In recent years, two further phenotypes of hereditary NLRP3 mutations have been described, autosomal dominant deafness 34 (DFN34) and keratitis fugax hereditaria (KFH), which are characterized exclusively by cochlea- or anterior eye-limited autoinflammation. The cause of these organ limitations is unclear. These phenotypes broaden the clinical and genetic spectrum of NLRP3-associated autoinflammatory diseases.
LiteratureThis section has been translated automatically.
- Booshehri LM et al (2019) CAPS and NLRP3. J Clin Immunol 39:277-286.
- Cordero MD et al. (2018) Gain of function mutation and inflammasome driven diseases in human and mouse models. J Autoimmun 91:13-22.

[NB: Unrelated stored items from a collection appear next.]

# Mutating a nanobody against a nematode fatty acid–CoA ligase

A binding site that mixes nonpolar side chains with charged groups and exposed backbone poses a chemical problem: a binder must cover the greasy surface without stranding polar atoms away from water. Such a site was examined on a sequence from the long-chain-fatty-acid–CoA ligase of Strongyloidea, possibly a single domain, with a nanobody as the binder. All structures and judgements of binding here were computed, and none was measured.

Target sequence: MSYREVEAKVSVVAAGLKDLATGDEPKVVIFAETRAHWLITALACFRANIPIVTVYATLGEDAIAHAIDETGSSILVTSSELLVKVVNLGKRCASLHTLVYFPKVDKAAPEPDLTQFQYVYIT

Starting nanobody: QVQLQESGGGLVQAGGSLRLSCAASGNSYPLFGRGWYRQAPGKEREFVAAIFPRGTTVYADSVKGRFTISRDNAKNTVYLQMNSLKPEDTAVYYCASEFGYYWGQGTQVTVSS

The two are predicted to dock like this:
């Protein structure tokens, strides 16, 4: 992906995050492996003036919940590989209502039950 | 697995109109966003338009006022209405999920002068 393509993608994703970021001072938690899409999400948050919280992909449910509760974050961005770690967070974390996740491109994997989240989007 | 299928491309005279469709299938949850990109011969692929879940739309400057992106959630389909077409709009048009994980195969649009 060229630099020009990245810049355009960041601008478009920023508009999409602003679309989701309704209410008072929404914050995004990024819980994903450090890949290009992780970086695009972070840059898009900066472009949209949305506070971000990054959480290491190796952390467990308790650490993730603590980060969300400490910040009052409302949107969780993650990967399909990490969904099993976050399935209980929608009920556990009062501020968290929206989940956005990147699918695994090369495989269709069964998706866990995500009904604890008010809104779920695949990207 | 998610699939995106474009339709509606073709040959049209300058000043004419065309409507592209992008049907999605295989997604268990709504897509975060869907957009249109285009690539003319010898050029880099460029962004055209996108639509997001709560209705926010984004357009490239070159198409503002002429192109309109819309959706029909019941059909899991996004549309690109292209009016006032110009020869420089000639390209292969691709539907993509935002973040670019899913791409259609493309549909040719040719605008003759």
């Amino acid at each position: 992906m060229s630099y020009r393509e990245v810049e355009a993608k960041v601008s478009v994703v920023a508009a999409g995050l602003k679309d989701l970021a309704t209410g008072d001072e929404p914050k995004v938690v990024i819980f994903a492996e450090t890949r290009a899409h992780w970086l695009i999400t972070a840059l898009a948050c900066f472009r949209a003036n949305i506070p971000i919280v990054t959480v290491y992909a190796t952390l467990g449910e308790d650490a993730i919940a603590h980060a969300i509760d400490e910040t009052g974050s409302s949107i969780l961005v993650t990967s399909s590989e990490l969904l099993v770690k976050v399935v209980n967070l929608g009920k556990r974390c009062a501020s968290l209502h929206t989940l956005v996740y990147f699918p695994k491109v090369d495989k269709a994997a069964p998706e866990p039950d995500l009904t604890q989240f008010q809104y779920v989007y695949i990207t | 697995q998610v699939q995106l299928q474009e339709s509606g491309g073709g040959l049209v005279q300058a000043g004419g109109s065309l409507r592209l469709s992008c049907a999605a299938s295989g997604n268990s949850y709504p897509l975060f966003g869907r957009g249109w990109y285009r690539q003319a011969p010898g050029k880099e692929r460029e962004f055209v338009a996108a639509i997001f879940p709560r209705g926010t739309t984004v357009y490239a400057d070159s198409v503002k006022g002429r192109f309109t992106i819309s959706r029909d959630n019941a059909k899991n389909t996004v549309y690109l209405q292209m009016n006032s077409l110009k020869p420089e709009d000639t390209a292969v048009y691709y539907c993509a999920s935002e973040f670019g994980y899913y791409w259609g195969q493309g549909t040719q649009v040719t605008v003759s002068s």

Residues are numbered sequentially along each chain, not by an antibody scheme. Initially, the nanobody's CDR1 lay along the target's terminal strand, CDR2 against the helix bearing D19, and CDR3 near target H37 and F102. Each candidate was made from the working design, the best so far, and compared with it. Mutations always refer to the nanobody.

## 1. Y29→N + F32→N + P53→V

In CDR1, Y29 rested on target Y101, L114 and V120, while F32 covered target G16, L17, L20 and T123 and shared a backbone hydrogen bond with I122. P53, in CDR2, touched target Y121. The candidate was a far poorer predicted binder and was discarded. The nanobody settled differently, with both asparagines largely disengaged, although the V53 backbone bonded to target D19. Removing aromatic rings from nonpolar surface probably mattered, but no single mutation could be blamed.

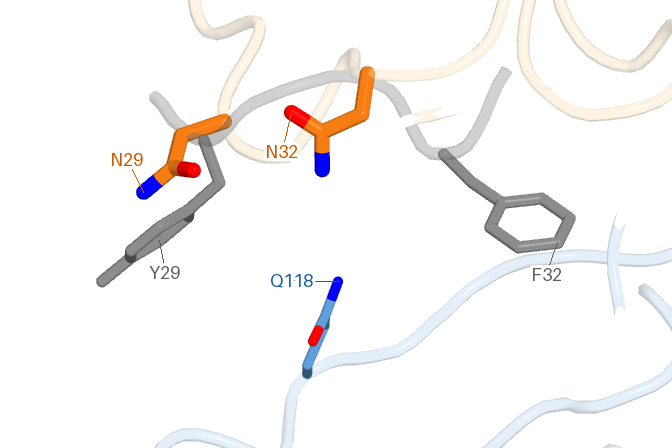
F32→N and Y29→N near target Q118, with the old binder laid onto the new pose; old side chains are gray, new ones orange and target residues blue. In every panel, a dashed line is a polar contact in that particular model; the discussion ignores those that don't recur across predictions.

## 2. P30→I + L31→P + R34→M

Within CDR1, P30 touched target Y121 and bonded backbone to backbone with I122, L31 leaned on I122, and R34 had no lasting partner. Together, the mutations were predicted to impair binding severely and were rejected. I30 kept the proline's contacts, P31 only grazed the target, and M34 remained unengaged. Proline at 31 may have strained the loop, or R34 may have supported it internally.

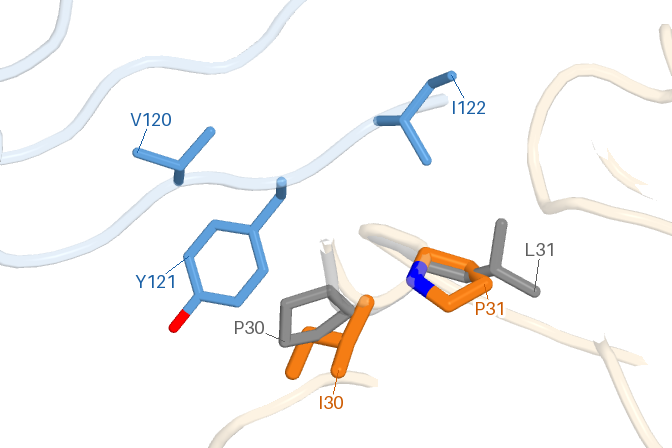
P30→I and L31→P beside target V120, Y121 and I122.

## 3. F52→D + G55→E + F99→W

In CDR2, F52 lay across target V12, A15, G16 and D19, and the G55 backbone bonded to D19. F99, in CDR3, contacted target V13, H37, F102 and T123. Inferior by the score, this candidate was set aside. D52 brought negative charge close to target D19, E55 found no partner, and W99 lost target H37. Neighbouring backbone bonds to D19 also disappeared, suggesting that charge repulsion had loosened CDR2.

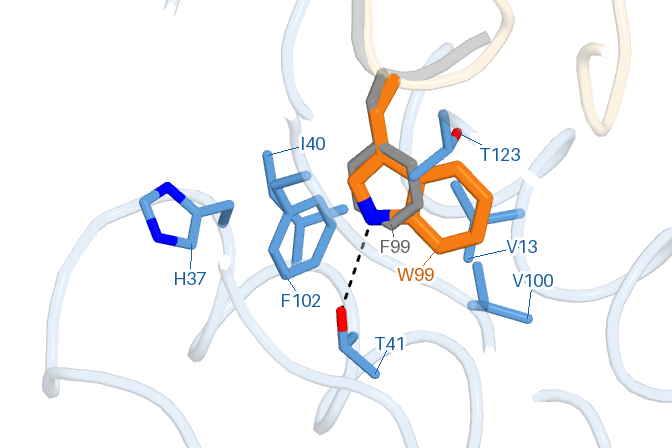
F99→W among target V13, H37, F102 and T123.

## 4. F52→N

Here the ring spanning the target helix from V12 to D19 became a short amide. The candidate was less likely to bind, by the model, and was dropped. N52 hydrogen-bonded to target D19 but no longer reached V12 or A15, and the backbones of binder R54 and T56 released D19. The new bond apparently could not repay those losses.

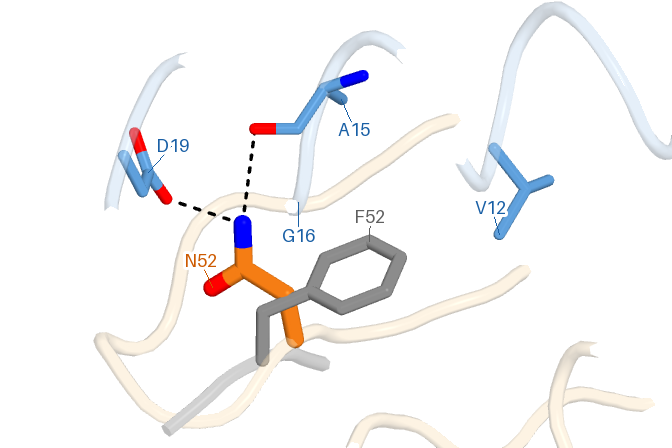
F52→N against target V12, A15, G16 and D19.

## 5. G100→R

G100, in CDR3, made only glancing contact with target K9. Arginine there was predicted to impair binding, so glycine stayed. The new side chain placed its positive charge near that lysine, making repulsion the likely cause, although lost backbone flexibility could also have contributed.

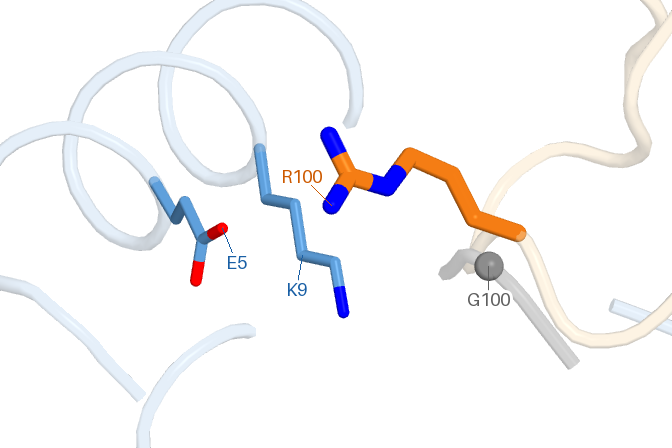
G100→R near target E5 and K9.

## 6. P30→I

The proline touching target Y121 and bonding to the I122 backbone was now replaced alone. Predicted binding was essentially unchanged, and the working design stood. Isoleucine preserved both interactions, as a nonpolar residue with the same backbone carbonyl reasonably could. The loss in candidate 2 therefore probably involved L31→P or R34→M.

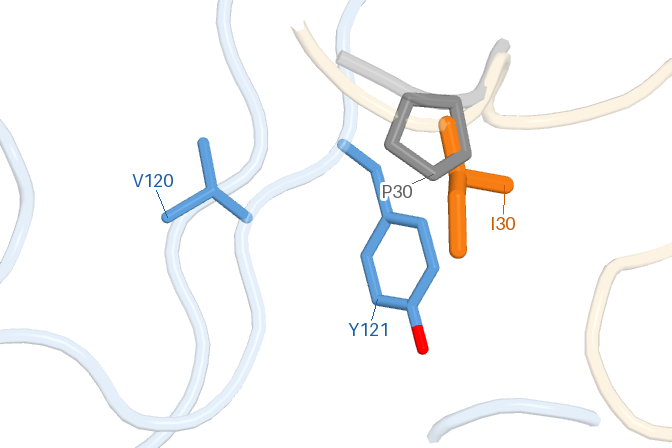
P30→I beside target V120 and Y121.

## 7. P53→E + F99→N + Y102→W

- Gusdorf L et al. (2018) Neutrophilic urticarial dermatosis: A review. Ann Dermatol Venereol 145:735-740.
- Levy R et al. (2015) Phenotypic and genotypic characteristics of cryopyrin-associated periodic syndrome: a series of 136 patients from the Eurofever Registry". Annals of the Rheumatic Diseases 74: 2043-2049.
- Moltrasio C et al. ( 2022) NLRP3 inflammasome and NLRP3-related autoinflammatory diseases: From cryopyrin function to targeted therapies. Front Immunol 13:1007705.
- Piram M et al. (2014) Validation of the auto-inflammatory diseases activity index (AIDAI) for hereditary recurrent fever syndromes. Ann Rheum Dis 73:2168-2173.
- Romano M et al. (2022) The 2021 EULAR/American College of Rheumatology points to consider for diagnosis, management and monitoring of the interleukin-1 mediated autoinflammatory diseases: cryopyrin-associated periodic syndromes, tumor necrosis factor receptor-associated periodic syndrome, mevalonate kinase deficiency, and deficiency of the interleukin-1 receptor antagonist. Ann Rheum Dis 81:907-921.